From 2007 Conviction To Federal Reversal And Retrial
Stevens was first convicted in 2007 and sentenced to multiple life terms with lengthy firearm enhancements. More than a decade later, a federal judge granted his petition for a writ of habeas corpus, finding juror misconduct and other trial errors.
The petition for a writ of habeas corpus is GRANTED, the 2018 order states, directing that Stevens receive a new trial. That retrial began this fall and culminated in Monday’s guilty verdict, effectively putting the case back where it stood before the federal court intervened, but with the record now cleared of the earlier procedural problems.
Old Feud, Renewed Testimony
Reporting from the time of the original prosecution described a long-running feud between Stevens and Wysinger that had stretched on for more than a year before the shooting. That tense history resurfaced repeatedly during testimony in the retrial, as lawyers revisited the same neighborhood conflicts that once dominated Potrero Hill gossip and police reports.
Early coverage also tracked the case from Stevens’ first court appearances, including a special-circumstance double murder filing that put even more legal weight behind the charges. An initial report on those proceedings and the not-guilty plea he entered was published by SFGATE, which outlined the original arraignment and charges that would shape the case’s long march through the courts.

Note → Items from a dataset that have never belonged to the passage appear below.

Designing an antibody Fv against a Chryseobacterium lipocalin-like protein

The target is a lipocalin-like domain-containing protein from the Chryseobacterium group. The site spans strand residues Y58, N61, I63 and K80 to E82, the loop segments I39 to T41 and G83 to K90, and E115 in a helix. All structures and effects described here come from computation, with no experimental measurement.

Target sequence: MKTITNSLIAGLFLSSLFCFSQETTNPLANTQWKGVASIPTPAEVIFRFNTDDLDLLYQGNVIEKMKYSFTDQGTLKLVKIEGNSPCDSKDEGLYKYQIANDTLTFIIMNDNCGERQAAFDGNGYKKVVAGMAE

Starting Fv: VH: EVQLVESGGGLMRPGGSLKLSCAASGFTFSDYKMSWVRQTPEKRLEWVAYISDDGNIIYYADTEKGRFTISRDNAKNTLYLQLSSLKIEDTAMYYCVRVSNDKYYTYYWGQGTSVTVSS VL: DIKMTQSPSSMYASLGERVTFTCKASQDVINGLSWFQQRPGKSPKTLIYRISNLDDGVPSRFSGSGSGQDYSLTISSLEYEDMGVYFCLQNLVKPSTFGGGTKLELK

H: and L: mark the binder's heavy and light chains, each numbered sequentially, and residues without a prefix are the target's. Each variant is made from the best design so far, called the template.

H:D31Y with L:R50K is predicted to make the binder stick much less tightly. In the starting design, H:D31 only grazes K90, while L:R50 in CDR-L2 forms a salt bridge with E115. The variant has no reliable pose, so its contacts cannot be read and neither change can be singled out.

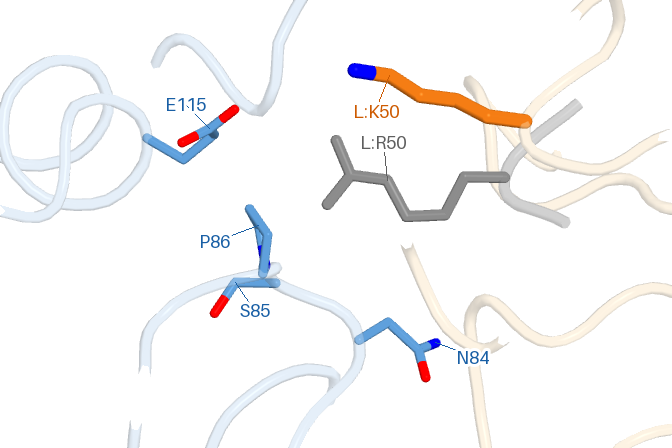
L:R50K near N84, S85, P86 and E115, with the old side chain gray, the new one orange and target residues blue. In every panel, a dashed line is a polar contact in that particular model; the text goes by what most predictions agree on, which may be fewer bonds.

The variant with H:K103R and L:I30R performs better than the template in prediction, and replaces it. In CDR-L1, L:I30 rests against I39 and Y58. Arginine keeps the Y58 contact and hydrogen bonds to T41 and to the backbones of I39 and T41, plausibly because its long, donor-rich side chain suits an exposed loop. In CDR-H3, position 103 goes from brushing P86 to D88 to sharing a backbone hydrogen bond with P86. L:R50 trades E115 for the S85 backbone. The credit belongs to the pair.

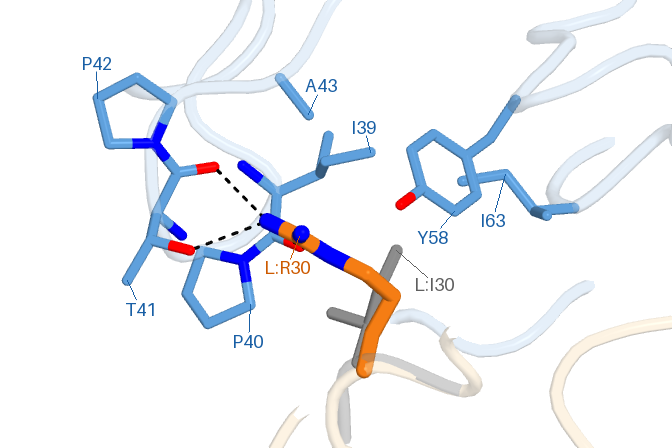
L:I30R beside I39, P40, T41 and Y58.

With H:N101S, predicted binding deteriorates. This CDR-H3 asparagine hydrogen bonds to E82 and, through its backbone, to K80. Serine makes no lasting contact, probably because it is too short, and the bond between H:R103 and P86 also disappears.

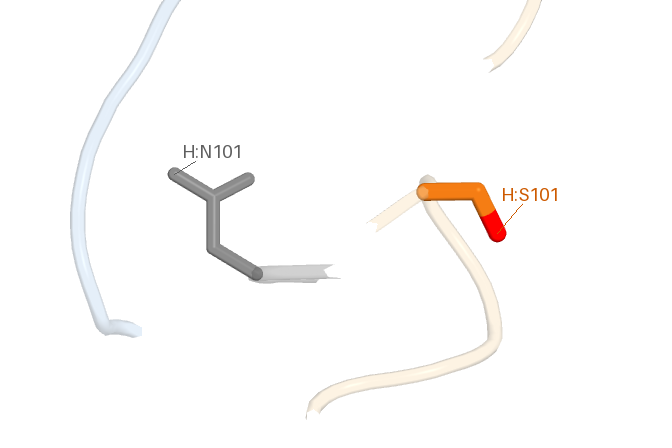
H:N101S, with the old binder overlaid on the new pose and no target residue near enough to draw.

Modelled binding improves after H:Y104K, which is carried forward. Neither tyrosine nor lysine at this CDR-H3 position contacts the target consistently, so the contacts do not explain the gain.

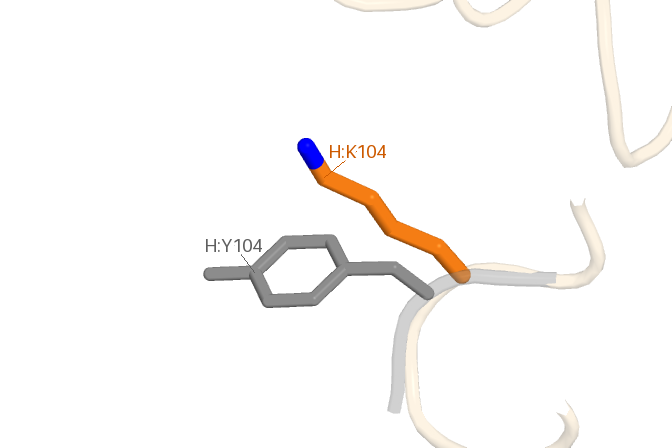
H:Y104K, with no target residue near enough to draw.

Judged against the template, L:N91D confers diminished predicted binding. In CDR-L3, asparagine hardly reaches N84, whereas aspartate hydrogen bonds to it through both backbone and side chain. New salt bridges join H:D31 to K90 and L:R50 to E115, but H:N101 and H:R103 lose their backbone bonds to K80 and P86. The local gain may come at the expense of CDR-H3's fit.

Stevens remains in custody while a judge is expected to set a formal sentencing date in February, the San Francisco District Attorney’s Office said in a statement to the San Francisco Chronicle. For the victims’ family, surviving witnesses, and neighbors who never forgot the night of the Turner Terrace gunfire, the latest verdict closes a sprawling legal chapter that has stretched across two court systems and nearly twenty years.